The bad news is that female trauma patients are substantially less likely to receive it. In fact, the data shows that women are less than half as likely to receive TXA as men “regardless of their risk of death from bleeding (BATT score) or the severity of their injuries.”
Naturally, I’m still fine.
The data also showed that while women were less likely than men to receive TXA treatment in every age category, the disparity increased as patients got older. This is bad because injured women admitted to hospital tend to be older than injured men, and “the risk of death due to bleeding increases with age.”
The sex disparity in treatment begins with how long it takes to get to hospital in the first place, with the mean time being 126min for female patients versus 106min for males. Then there’s where you get taken, with women and older patients (who are disproportionately female) being “less likely to be transferred to a major trauma centre and less likely to receive whole-body CT in the setting of major trauma.” Which is, of course, still totally fine.

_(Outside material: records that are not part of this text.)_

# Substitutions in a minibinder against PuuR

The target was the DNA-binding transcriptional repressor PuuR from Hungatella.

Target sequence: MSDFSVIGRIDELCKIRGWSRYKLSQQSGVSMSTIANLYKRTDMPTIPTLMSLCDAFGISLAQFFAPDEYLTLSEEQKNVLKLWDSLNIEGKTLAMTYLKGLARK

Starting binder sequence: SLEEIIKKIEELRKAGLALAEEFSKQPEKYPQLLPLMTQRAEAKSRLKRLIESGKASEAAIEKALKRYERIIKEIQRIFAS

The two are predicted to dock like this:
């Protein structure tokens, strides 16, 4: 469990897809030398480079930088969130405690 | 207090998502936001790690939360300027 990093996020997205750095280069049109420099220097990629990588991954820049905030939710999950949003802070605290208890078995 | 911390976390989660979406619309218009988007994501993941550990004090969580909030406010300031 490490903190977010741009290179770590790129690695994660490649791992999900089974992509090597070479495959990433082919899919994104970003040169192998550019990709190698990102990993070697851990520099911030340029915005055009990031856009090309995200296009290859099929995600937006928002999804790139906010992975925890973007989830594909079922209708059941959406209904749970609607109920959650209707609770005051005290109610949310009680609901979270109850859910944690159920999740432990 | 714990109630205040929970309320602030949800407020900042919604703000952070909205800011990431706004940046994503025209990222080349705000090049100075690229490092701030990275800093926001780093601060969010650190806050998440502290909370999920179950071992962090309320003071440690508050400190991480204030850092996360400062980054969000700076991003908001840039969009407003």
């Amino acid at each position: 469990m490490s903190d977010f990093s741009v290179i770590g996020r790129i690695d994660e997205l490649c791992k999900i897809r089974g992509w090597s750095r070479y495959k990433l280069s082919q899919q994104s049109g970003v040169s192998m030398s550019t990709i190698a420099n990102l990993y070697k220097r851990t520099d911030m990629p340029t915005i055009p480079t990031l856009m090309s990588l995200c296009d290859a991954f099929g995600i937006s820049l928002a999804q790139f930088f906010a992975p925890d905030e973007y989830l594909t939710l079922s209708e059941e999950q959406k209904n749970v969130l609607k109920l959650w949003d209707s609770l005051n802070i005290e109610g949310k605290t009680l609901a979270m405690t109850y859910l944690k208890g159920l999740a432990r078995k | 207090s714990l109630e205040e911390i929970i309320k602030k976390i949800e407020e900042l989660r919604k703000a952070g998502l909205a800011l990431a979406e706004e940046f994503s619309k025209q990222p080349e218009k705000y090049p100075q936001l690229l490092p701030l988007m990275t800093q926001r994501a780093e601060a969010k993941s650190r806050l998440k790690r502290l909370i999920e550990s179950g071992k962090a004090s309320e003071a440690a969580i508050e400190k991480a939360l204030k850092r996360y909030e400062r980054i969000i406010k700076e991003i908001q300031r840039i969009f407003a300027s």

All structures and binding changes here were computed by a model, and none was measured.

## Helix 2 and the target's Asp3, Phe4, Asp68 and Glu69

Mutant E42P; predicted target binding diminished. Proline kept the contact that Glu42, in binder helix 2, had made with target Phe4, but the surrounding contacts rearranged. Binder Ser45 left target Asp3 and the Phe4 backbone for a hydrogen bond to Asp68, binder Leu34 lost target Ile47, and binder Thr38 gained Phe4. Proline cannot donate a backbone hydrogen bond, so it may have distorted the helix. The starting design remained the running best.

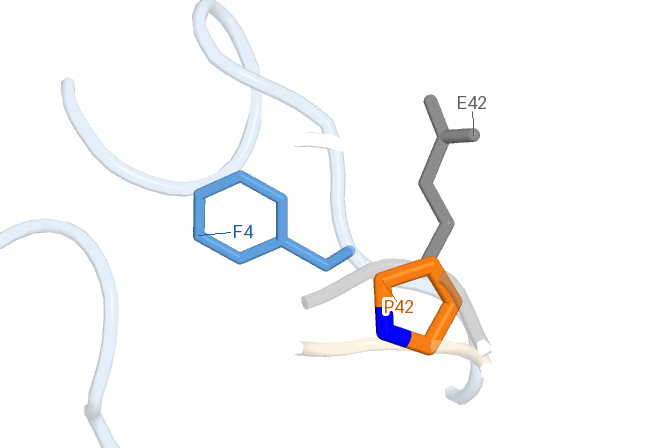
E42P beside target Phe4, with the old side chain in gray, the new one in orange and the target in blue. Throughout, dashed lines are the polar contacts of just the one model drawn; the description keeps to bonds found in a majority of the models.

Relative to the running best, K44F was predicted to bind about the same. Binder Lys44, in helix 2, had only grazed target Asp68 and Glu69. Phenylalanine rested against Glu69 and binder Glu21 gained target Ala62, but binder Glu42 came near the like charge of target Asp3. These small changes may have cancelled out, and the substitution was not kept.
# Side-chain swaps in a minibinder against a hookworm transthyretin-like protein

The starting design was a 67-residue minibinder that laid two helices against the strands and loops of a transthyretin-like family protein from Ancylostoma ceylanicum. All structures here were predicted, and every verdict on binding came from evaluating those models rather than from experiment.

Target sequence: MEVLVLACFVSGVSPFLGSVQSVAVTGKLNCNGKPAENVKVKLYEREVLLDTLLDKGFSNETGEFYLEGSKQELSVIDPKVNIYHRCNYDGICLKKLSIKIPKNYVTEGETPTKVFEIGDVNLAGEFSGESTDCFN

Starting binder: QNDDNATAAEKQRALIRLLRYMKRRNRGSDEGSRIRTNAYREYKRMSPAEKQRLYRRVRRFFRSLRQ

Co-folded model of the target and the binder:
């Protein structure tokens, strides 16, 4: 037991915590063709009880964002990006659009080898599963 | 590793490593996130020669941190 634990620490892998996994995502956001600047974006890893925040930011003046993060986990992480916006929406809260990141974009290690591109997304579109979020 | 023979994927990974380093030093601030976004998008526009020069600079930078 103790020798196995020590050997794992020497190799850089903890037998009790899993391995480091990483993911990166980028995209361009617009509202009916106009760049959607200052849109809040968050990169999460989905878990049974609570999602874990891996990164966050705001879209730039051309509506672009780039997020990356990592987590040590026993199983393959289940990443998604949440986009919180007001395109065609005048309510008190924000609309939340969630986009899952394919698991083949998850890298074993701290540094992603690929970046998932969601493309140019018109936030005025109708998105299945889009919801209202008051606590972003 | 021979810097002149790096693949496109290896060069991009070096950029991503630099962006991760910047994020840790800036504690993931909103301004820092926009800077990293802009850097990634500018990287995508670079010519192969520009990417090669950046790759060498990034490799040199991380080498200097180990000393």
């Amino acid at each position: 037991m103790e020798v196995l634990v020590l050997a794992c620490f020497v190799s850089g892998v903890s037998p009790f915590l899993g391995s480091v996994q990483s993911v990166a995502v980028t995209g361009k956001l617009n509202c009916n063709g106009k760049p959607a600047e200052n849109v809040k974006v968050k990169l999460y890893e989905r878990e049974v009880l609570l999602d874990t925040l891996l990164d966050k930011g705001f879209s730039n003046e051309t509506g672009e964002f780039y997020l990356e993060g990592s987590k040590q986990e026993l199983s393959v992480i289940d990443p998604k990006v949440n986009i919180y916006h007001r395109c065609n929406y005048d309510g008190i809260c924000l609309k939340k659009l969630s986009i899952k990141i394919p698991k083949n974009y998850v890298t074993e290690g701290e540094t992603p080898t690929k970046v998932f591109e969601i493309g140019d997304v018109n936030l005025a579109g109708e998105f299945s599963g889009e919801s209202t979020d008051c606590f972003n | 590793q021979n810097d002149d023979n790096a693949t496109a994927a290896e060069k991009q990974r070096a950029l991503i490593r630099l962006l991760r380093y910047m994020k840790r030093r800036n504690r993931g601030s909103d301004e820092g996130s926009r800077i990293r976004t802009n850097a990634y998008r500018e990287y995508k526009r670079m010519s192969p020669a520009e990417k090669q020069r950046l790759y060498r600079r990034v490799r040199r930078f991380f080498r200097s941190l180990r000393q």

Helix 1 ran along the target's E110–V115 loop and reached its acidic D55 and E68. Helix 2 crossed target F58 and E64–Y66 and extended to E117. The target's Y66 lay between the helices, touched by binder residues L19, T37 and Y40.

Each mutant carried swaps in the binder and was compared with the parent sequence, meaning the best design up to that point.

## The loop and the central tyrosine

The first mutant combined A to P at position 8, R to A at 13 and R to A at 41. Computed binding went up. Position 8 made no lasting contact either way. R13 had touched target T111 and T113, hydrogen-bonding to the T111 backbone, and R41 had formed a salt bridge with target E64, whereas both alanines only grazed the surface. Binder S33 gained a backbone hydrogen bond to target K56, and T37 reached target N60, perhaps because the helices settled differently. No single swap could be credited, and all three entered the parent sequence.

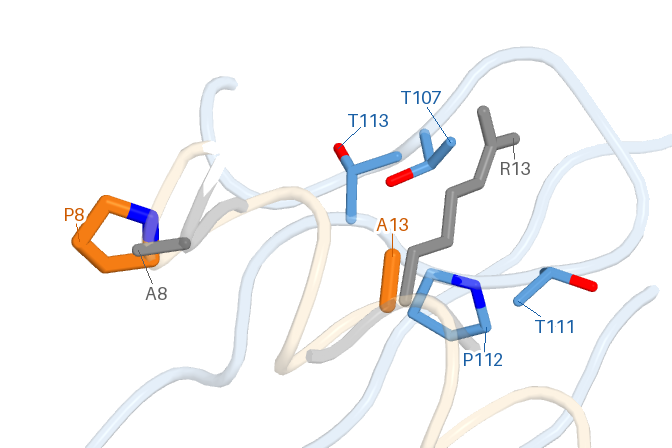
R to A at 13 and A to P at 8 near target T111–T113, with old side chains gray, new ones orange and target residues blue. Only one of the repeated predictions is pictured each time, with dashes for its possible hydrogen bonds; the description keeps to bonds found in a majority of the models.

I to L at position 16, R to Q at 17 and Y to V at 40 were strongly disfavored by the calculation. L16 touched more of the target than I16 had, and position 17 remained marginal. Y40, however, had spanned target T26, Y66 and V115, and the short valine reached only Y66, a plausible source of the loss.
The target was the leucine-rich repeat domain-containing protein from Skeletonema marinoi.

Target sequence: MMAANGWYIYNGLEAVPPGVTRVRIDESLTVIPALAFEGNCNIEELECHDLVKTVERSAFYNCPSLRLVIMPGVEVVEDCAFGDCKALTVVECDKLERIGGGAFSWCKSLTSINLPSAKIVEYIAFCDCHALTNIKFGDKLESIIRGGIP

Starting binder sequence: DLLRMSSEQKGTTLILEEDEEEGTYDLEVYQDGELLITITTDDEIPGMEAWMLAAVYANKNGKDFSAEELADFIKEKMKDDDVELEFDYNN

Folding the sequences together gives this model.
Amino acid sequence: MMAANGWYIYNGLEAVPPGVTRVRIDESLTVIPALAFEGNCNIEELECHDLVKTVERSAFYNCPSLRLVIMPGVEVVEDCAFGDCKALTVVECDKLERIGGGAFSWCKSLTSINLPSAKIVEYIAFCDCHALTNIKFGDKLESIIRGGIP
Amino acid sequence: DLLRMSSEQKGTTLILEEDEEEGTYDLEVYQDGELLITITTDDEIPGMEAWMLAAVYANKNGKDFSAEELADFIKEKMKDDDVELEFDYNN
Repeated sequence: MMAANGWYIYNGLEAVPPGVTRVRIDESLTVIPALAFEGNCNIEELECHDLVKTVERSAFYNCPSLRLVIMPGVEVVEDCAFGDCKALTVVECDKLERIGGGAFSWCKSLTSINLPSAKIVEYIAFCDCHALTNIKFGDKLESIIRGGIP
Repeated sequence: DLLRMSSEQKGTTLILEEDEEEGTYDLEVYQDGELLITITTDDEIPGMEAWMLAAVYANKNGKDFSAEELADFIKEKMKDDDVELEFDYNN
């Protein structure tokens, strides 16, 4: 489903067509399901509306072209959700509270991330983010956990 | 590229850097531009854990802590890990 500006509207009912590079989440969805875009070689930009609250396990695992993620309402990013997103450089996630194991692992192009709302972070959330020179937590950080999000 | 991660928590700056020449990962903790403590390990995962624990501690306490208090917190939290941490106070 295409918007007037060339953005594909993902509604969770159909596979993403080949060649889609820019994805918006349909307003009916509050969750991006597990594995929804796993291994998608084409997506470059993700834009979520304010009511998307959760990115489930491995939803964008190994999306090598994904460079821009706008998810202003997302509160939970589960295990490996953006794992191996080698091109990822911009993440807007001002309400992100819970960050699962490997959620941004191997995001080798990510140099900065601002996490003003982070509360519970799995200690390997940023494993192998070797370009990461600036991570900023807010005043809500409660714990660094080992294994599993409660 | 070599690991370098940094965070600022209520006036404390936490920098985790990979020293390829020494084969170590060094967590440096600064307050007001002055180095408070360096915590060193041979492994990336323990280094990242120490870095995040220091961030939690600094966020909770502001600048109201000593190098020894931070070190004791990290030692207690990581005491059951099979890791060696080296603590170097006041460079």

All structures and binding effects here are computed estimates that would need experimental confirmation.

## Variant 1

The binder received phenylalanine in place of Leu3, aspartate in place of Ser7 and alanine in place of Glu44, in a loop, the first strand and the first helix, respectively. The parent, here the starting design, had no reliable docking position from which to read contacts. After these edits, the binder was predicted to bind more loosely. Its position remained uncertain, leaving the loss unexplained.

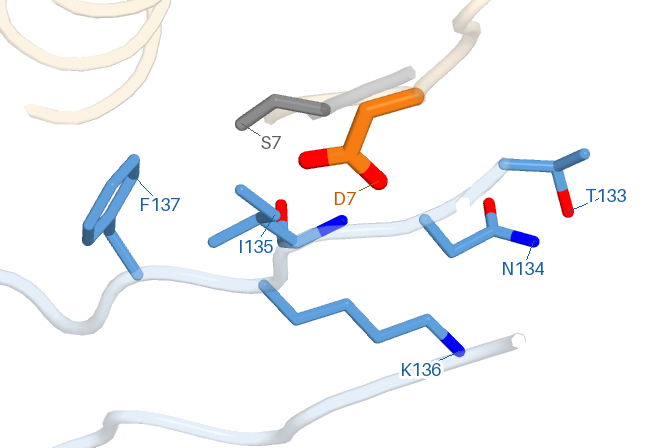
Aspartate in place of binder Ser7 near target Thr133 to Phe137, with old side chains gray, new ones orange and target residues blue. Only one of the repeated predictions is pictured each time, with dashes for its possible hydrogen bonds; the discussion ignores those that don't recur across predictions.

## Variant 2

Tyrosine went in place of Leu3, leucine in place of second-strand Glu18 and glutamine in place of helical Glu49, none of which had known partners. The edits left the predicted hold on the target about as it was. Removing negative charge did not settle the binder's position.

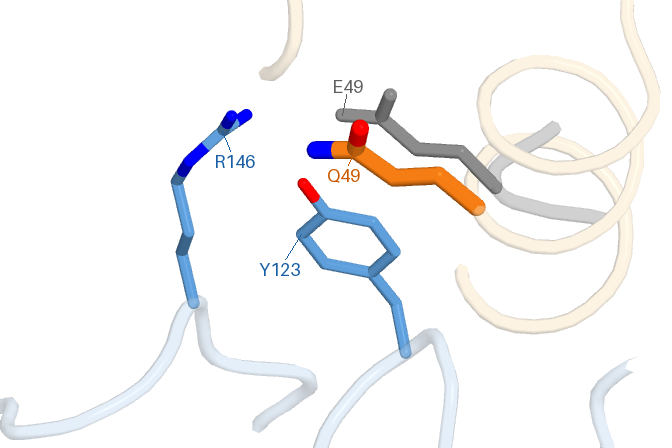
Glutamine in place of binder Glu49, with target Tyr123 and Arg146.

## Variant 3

GFPs would at this point be forgiven for asking what the f is going on here. Well, we don’t exactly know, although as the study authors point out this finding isn’t exactly unprecedented:
Women with chest pain are less likely to receive aspirin and nitro-glycerine and are less likely to be conveyed to hospital by an ambulance using lights and sirens. Women are less likely to be resuscitated for out of hospital cardiac arrest. Injured women are less likely to receive opioid analgesia.
The authors do suggest that part of the problem may lie in the patient group directions (PGD) legal framework through which paramedics administer TXA, which provides legally binding inclusion and exclusion criteria for giving TXA. According to the study authors, these exclusion criteria are overly narrow, and exclude “thousands of patients” who would likely benefit from receiving TXA, and, they add, “it is likely that those excluded are disproportionately women.”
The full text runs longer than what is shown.